# DIRECTIONS FOR THIS TASK
In the data below, find the line with "## Round 1: Ile107Thr" and the line with "The predicted outcome", then restate both and every line between them exactly, minus the pictures.

======== RECORD EXCERPTS ========

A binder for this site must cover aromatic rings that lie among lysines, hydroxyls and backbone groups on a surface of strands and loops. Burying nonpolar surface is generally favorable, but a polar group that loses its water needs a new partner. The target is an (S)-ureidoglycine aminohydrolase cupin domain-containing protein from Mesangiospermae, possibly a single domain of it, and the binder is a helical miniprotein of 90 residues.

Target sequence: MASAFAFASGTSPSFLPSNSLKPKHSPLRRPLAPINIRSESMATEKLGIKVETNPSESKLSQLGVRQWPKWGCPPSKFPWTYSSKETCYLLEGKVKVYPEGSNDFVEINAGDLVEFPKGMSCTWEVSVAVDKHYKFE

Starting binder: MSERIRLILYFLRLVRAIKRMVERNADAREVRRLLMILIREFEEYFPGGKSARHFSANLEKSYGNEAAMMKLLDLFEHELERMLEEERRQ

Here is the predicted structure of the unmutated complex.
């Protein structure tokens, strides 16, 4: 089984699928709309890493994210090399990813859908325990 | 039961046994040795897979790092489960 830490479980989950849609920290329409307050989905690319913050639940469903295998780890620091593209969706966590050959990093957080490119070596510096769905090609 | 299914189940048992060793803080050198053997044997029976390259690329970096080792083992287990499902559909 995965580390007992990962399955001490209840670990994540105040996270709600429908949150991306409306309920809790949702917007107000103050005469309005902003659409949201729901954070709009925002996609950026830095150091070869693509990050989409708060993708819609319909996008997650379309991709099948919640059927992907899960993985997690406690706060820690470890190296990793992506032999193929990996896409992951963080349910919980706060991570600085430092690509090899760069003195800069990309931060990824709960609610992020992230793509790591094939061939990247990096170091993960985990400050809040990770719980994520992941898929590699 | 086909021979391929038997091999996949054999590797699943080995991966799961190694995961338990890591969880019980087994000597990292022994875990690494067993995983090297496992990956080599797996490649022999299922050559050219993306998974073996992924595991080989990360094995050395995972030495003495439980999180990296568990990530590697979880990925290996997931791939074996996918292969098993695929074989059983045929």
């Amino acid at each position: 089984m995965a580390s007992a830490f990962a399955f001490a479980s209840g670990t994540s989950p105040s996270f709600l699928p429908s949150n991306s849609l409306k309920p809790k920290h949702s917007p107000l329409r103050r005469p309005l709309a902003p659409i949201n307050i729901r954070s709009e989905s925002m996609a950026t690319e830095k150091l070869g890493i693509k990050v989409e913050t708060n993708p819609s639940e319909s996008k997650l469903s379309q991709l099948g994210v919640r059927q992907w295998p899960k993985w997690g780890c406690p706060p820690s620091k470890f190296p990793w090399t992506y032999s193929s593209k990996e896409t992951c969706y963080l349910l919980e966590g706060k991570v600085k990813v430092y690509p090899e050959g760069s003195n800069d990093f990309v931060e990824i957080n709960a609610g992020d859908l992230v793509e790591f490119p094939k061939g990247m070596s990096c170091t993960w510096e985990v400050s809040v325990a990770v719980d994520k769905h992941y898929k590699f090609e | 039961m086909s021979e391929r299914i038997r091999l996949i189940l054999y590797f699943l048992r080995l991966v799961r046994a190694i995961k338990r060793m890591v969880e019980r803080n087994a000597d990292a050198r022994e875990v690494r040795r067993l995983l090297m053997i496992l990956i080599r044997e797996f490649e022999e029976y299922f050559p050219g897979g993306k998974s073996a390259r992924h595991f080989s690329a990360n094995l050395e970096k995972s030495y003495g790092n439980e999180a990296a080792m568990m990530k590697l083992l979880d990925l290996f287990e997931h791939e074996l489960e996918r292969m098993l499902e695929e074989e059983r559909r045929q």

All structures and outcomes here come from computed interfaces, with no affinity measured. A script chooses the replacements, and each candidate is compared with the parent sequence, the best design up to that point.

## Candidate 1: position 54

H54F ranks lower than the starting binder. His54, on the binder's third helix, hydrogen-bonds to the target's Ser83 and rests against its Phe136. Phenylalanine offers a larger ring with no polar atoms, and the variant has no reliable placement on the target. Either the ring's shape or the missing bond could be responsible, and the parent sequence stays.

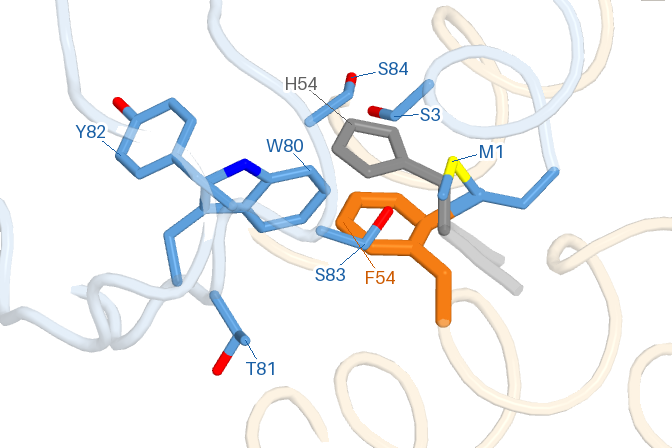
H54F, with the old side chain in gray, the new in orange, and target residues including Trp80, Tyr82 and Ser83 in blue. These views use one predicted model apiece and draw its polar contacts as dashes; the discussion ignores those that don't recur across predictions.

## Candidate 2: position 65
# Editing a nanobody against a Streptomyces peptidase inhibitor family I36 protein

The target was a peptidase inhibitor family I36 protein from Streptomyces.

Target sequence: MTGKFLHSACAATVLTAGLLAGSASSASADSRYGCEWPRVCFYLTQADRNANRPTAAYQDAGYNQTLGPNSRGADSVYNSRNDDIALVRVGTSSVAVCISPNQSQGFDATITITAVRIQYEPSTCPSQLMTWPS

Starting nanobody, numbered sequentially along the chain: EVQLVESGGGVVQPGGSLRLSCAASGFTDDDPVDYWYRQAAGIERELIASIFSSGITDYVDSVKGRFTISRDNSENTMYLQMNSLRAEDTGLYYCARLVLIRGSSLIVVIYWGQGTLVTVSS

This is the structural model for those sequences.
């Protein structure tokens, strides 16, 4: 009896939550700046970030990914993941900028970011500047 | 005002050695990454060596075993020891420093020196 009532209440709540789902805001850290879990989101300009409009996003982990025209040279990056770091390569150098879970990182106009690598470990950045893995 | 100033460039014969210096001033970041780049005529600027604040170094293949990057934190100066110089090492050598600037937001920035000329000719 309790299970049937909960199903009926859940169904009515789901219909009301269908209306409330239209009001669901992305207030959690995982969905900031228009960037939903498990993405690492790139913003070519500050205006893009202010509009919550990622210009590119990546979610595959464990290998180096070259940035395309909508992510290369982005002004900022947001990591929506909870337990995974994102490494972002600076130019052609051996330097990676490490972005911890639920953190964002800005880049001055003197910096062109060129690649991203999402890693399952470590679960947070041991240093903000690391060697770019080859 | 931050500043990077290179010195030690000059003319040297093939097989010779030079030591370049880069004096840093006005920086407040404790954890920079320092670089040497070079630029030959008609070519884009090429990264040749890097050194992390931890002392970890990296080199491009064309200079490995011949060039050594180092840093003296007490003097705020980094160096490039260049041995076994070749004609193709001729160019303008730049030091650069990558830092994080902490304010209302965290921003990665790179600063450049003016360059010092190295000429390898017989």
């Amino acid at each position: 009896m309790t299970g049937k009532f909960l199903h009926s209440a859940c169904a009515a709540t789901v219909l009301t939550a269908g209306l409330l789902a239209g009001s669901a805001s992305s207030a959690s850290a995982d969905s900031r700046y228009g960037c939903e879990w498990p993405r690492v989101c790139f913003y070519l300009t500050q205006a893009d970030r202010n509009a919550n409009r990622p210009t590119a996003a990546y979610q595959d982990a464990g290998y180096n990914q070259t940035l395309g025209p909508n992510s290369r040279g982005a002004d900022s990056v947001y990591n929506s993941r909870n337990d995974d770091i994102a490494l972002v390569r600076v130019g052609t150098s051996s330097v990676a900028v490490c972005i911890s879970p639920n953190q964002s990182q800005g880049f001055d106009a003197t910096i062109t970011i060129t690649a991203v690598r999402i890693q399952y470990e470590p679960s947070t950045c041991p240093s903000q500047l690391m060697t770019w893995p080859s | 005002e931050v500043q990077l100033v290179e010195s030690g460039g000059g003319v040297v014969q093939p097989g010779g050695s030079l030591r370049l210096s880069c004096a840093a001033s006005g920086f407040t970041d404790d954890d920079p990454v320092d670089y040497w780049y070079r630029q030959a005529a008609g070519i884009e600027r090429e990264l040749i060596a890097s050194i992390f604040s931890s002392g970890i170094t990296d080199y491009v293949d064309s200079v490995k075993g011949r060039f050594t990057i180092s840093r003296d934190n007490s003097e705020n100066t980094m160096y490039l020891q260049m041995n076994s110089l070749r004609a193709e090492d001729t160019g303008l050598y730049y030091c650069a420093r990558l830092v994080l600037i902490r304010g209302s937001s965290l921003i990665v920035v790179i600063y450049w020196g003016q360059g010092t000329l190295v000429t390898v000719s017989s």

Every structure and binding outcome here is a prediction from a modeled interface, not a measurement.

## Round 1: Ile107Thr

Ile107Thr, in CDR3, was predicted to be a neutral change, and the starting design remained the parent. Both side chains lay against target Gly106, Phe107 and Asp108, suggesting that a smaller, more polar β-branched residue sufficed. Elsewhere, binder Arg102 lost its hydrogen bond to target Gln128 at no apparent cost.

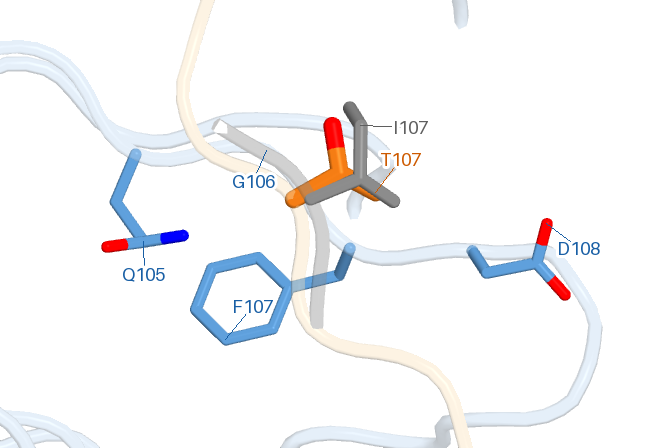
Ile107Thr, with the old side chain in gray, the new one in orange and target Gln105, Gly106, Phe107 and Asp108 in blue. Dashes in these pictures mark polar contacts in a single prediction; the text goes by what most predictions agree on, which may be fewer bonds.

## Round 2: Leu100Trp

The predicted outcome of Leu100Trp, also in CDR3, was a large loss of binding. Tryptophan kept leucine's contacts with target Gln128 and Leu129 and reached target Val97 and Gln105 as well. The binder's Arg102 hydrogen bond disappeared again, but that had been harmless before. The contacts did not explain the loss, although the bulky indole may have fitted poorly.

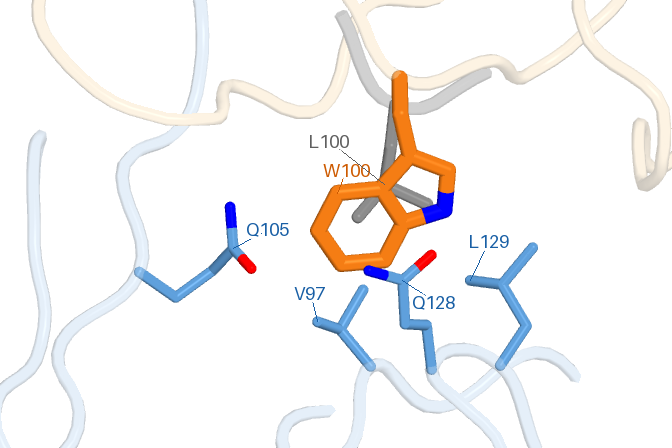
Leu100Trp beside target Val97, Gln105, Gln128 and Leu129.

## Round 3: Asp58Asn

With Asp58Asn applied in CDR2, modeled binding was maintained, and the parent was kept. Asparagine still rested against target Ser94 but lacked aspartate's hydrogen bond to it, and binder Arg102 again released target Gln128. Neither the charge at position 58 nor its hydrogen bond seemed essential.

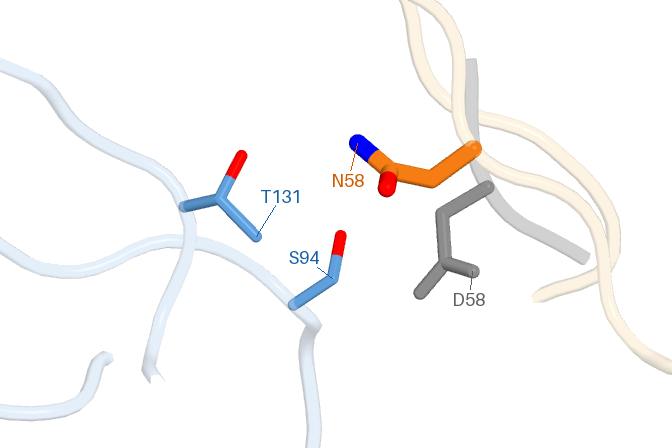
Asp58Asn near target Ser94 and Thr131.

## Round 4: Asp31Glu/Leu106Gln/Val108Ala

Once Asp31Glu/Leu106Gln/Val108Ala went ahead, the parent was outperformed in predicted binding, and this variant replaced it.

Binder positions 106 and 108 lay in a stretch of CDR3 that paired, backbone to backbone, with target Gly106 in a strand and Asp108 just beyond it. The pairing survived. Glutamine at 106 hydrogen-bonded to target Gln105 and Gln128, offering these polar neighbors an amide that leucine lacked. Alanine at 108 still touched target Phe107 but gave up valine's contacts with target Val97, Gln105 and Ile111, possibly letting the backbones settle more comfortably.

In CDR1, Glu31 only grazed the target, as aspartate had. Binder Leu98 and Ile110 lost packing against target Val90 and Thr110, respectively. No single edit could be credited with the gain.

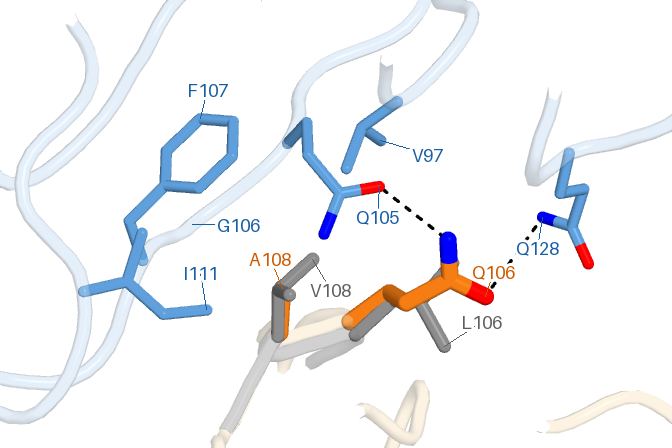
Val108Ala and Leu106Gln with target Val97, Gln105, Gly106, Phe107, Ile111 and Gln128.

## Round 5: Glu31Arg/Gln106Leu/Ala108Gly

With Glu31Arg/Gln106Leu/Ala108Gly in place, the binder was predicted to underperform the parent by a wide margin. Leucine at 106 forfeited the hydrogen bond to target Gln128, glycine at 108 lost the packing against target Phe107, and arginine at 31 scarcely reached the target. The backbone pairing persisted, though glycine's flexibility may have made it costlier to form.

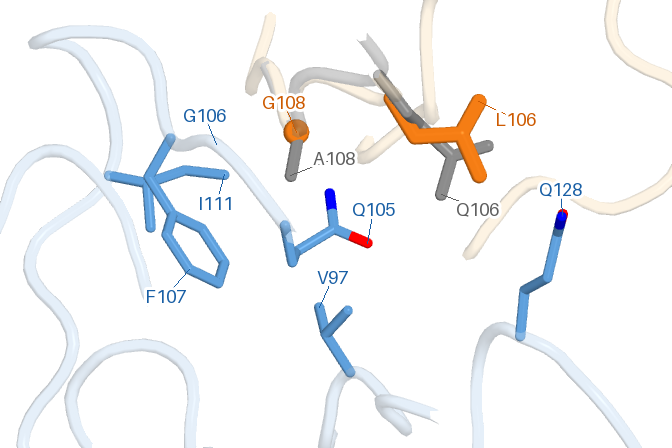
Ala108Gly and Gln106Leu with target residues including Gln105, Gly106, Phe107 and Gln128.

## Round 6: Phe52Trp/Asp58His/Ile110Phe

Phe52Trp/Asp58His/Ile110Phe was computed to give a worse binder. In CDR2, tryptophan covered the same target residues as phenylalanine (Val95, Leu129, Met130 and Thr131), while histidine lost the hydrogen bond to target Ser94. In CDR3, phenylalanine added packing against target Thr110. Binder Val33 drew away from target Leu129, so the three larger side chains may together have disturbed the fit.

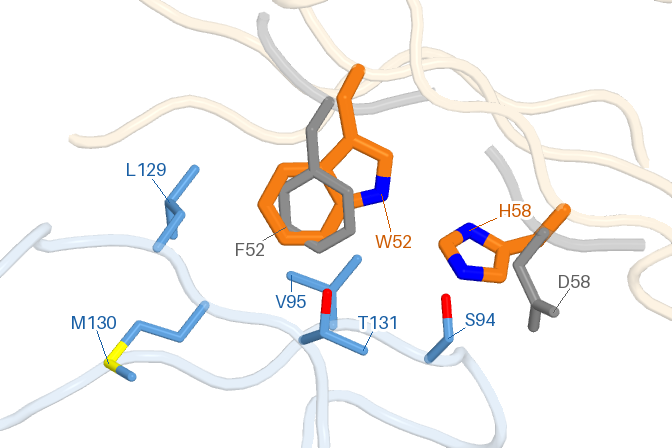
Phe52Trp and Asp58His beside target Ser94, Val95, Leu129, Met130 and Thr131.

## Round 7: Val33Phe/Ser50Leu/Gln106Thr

========

# TASK RESPONSE
## Round 1: Ile107Thr

Ile107Thr, in CDR3, was predicted to be a neutral change, and the starting design remained the parent. Both side chains lay against target Gly106, Phe107 and Asp108, suggesting that a smaller, more polar β-branched residue sufficed. Elsewhere, binder Arg102 lost its hydrogen bond to target Gln128 at no apparent cost.

Ile107Thr, with the old side chain in gray, the new one in orange and target Gln105, Gly106, Phe107 and Asp108 in blue. Dashes in these pictures mark polar contacts in a single prediction; the text goes by what most predictions agree on, which may be fewer bonds.

## Round 2: Leu100Trp

The predicted outcome of Leu100Trp, also in CDR3, was a large loss of binding. Tryptophan kept leucine's contacts with target Gln128 and Leu129 and reached target Val97 and Gln105 as well. The binder's Arg102 hydrogen bond disappeared again, but that had been harmless before. The contacts did not explain the loss, although the bulky indole may have fitted poorly.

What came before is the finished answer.